I'd never use a shell that's not posix compliant
I thought so too, but what if...
Lets gooooo
Ok now do a comparison to elvish ;)
Worth it?
At this point of time, If only there exist A "First Principle" tool that make me rethink the way I do my things will change something
Unless that everything is perfect nothing will change and I believe things that are already good need not be written rather why not just improve it?
Linux community recreating tools so badly nowadays that only thing left is Linux kernel itself.

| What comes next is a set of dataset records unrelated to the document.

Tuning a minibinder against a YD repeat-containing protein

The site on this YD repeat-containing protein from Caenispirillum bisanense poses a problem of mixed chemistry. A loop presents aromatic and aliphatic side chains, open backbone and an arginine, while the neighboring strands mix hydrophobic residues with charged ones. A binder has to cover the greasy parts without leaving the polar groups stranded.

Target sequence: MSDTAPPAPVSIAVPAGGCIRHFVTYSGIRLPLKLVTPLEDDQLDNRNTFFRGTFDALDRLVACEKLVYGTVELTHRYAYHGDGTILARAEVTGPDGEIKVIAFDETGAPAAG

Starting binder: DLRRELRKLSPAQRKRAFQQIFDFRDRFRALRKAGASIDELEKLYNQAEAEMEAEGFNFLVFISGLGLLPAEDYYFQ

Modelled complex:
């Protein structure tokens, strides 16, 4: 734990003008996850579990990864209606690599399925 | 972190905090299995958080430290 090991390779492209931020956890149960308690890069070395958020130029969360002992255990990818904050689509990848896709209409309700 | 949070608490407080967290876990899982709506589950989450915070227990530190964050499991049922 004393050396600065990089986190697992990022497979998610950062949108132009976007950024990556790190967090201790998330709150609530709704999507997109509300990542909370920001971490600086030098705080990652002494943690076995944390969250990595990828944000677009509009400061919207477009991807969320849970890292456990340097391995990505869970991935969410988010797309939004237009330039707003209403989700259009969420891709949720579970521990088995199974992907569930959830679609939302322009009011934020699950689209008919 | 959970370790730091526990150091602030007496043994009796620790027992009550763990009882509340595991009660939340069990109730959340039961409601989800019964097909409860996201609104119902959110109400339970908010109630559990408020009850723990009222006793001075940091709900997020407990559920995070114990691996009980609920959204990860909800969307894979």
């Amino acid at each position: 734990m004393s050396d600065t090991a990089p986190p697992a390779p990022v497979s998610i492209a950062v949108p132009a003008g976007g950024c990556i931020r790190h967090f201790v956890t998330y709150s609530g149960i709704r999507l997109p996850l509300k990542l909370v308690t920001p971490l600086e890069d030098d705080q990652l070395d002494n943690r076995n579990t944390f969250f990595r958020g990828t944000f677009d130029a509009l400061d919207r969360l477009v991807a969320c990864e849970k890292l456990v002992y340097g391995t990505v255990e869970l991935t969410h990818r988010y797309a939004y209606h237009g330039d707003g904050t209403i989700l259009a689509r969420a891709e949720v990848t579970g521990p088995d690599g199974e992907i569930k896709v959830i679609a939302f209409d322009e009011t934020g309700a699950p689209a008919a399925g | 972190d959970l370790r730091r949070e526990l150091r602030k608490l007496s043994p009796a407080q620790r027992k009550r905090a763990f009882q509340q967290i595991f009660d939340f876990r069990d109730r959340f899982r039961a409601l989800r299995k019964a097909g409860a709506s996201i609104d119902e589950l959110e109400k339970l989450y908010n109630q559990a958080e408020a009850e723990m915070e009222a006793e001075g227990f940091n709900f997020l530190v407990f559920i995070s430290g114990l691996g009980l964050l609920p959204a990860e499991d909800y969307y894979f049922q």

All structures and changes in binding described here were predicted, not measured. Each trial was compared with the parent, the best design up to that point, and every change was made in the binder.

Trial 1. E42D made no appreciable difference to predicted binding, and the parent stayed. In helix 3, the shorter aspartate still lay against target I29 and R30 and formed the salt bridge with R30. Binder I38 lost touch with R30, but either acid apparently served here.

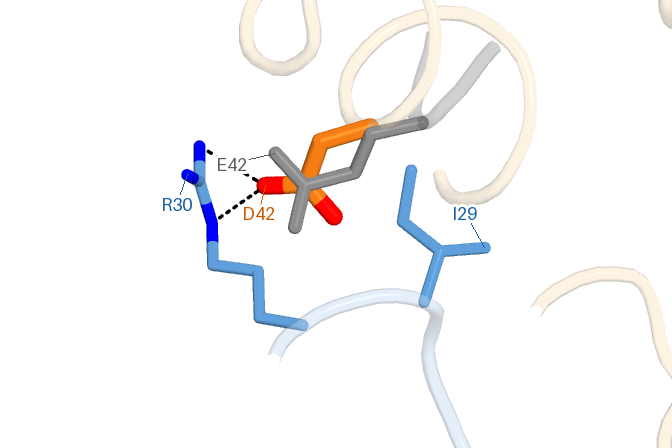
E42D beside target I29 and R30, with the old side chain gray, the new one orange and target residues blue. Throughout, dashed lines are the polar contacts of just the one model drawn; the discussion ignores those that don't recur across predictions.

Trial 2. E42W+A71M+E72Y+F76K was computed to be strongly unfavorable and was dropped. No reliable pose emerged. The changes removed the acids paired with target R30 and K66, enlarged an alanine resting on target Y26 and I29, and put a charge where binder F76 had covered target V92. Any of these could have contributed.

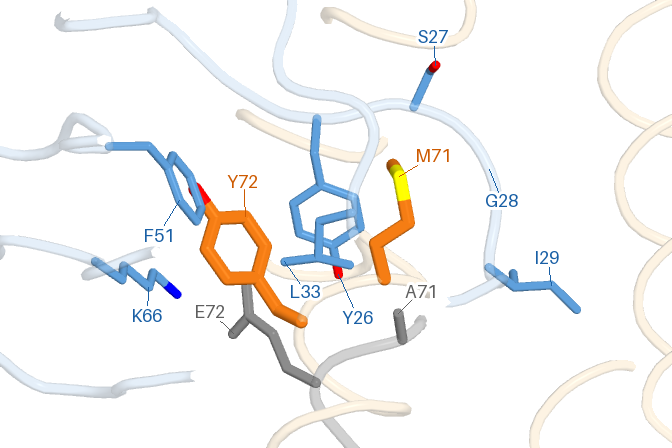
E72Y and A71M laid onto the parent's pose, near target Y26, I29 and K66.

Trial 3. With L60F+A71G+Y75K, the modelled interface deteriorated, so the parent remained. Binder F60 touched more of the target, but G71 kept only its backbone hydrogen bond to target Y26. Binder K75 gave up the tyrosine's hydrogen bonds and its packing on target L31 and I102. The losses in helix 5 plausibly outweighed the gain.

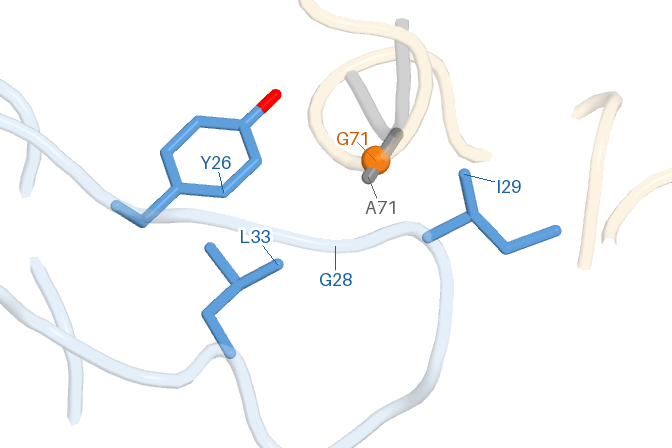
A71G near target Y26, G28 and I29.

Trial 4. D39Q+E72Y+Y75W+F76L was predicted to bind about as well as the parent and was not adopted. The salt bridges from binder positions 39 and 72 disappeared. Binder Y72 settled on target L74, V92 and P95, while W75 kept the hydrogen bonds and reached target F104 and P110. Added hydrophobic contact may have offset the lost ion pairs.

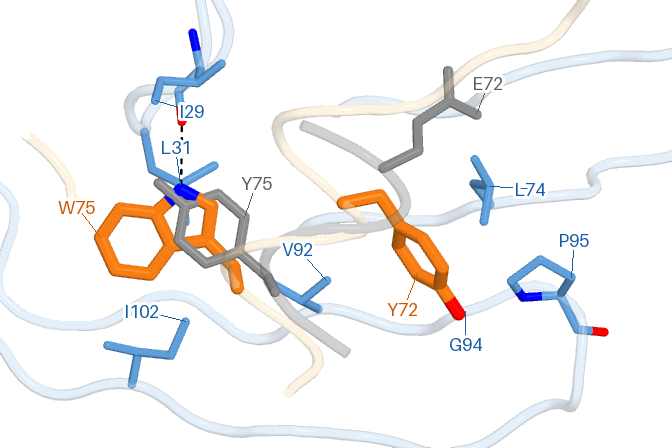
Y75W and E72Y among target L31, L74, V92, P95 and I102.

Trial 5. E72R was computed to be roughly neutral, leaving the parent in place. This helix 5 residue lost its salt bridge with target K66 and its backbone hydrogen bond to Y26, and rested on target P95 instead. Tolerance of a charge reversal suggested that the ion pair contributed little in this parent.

like If I have already a good env with
Kitty + tmux + bash/zsh + Neovim
I don't need
Ghostty + zellij + nushell + ...
I guess it's a combination of approach and affinity to adopting new tech and improving the workflow, not always for the best reasons 😅
Me with alacritty + zellij + nushell + helix: :')
I'm glad someone created these newb friendly tools for me I guess.
But yeah once you build a good env not much need to change. Don't think Ghostty adds anything for me.
Ctrl+O
nushell just looks like powershell for people living in denial
Looks more like powershell for beginners.
"Is Nushell Worth The Hype?"
Well.. no, not for me - Thanks for asking :)
Fair enough :)
not a big fan of using this ugly ai art in the video
uhmm what AI art...?
@devopstoolbox the two pictures on the left in the beginning?
another overhype shell
What else is overhyped? I'd love to test it!
How can I show collapsed table when you type "open some.json" ? I can get this with "open some.json | table". Thanks.